We all love to eat nutritious snacks during the workday, as it can help us stay energized and productive. Coming up with ideas for snacks that are easy to prepare, healthy, and portable on a daily basis can be difficult. So, here are a few simple and healthy snacks that you can eat at work:
Nuts and dried fruit
Nuts and dry fruits do make for healthy and non-perishable snacks. This combo does give a fullfiling and good balance of all three macronutrients with healthy fats and protein from the nuts and carbs from the dry fruit. They are also loaded with fiber that can help keep full in between meals.
Brown rice cakes and avocado
Brown rice cakes are an amazing, shelf-stable snack for office. One brown rice cake also provides 14 grams of carbs and 4% of the Daily Value of fiber for only 60 calories.

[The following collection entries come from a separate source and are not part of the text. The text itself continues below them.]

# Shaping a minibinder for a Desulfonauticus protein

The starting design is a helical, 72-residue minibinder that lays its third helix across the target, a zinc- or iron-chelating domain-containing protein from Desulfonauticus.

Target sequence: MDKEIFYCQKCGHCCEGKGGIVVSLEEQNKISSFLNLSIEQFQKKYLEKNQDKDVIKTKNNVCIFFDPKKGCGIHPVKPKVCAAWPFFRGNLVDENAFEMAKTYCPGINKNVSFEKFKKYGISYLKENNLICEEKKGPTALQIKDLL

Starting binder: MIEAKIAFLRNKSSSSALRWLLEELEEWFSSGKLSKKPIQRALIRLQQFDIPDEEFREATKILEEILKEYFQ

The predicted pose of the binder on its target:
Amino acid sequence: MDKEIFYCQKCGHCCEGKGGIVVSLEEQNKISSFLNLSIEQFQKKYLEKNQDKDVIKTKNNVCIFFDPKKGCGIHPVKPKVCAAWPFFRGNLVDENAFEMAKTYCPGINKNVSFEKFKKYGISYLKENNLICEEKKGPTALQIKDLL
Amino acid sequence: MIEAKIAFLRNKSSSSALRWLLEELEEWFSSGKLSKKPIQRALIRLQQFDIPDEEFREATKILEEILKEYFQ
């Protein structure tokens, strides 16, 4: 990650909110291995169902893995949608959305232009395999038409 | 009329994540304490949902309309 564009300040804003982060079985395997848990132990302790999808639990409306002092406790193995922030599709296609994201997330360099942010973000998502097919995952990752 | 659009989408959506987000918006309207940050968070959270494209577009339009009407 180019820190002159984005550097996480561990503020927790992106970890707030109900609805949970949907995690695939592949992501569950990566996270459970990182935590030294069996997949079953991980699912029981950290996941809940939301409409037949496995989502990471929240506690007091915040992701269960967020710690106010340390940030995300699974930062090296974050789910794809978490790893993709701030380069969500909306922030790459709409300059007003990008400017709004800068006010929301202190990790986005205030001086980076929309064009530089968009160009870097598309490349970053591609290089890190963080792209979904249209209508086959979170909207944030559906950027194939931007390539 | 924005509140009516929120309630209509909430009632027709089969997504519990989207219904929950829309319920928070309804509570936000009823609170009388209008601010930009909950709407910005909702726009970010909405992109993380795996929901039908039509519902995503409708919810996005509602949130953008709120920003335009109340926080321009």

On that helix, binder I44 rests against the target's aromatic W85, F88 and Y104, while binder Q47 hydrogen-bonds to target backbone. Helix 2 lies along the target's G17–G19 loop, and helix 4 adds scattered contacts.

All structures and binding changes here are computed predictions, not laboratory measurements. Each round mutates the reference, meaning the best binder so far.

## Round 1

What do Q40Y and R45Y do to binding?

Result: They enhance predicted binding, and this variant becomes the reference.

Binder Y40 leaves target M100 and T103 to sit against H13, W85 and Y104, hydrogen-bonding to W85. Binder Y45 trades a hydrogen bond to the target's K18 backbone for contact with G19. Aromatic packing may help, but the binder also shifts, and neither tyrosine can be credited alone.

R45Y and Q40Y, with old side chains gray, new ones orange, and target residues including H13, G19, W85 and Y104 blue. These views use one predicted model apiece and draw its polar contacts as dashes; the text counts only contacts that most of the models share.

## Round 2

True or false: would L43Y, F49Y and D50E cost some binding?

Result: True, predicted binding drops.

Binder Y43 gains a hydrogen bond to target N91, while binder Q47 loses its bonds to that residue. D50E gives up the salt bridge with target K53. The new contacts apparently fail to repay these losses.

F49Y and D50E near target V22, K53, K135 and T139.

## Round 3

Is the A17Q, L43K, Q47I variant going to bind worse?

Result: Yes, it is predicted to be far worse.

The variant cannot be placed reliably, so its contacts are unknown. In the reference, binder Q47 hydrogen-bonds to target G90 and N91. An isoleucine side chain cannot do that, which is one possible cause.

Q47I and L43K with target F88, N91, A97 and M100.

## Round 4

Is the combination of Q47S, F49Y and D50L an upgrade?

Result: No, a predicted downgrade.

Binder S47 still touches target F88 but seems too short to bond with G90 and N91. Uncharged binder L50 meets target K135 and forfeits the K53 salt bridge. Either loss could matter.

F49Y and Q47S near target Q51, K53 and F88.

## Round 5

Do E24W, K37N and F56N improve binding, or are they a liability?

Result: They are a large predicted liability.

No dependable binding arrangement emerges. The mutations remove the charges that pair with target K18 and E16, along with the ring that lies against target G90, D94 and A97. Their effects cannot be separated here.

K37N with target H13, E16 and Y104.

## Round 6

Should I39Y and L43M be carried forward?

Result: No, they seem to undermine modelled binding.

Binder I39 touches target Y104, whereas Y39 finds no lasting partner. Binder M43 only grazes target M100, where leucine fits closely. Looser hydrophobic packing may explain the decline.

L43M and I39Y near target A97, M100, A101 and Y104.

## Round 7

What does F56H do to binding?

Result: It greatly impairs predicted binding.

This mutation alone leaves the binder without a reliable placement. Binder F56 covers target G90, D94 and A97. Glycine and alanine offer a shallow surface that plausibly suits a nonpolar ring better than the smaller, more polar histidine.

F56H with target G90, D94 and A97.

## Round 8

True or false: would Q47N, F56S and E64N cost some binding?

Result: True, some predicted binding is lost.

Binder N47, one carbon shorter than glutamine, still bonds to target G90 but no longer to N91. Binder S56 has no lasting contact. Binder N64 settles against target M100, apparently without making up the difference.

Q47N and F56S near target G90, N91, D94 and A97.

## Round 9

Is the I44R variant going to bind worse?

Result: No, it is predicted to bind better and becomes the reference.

Avocados are also high in healthy fats and fiber. Slicing and spreading this fruit on a rice cake makes a satisfying snack. Make sure that you look for rice cakes that are made with only rice & salt and don’t have any unnecessary ingredients.
Roasted chickpeas are known as a non-perishable snack that is high in protein, fiber, and several vitamins & minerals. A 1/2 cup of chickpeas has 5 grams of fiber and 10 grams of protein. They also contain amino acids as per your body needs, so the protein is considered to be of higher quality than legumes.
Some research has also shown that eating roasted chickpeas can even help to improve feelings of fullness and aid in weight loss.
If you want to make roasted chickpeas, first drain wash the chickpeas and pat dry. Then toss them in olive oil, sea salt, and seasonings of your choice. Later, bake them on a lined baking sheet for 40 minutes.
Granola can make you an amazing quick snack at your workplace. Most store-bought varieties are high in added sugars and contain unhealthy vegetable oils which can increase inflammation in your body.
You can combine rolled oats, dried cranberries, sunflower seeds, and cashews in a mixture of melted coconut oil and honey. You can spread the mix out on a lined baking sheet then bake for about 40 minutes at low heat.
You can even make granola chocolate by sprinkling some chocolate on top of it. This granola snack is wholesome, balanced, and rich in complex carbs, fiber, and healthy fats. In addition to that, the soluble fiber in oats can also help to lower the cholesterol level and improve heart health.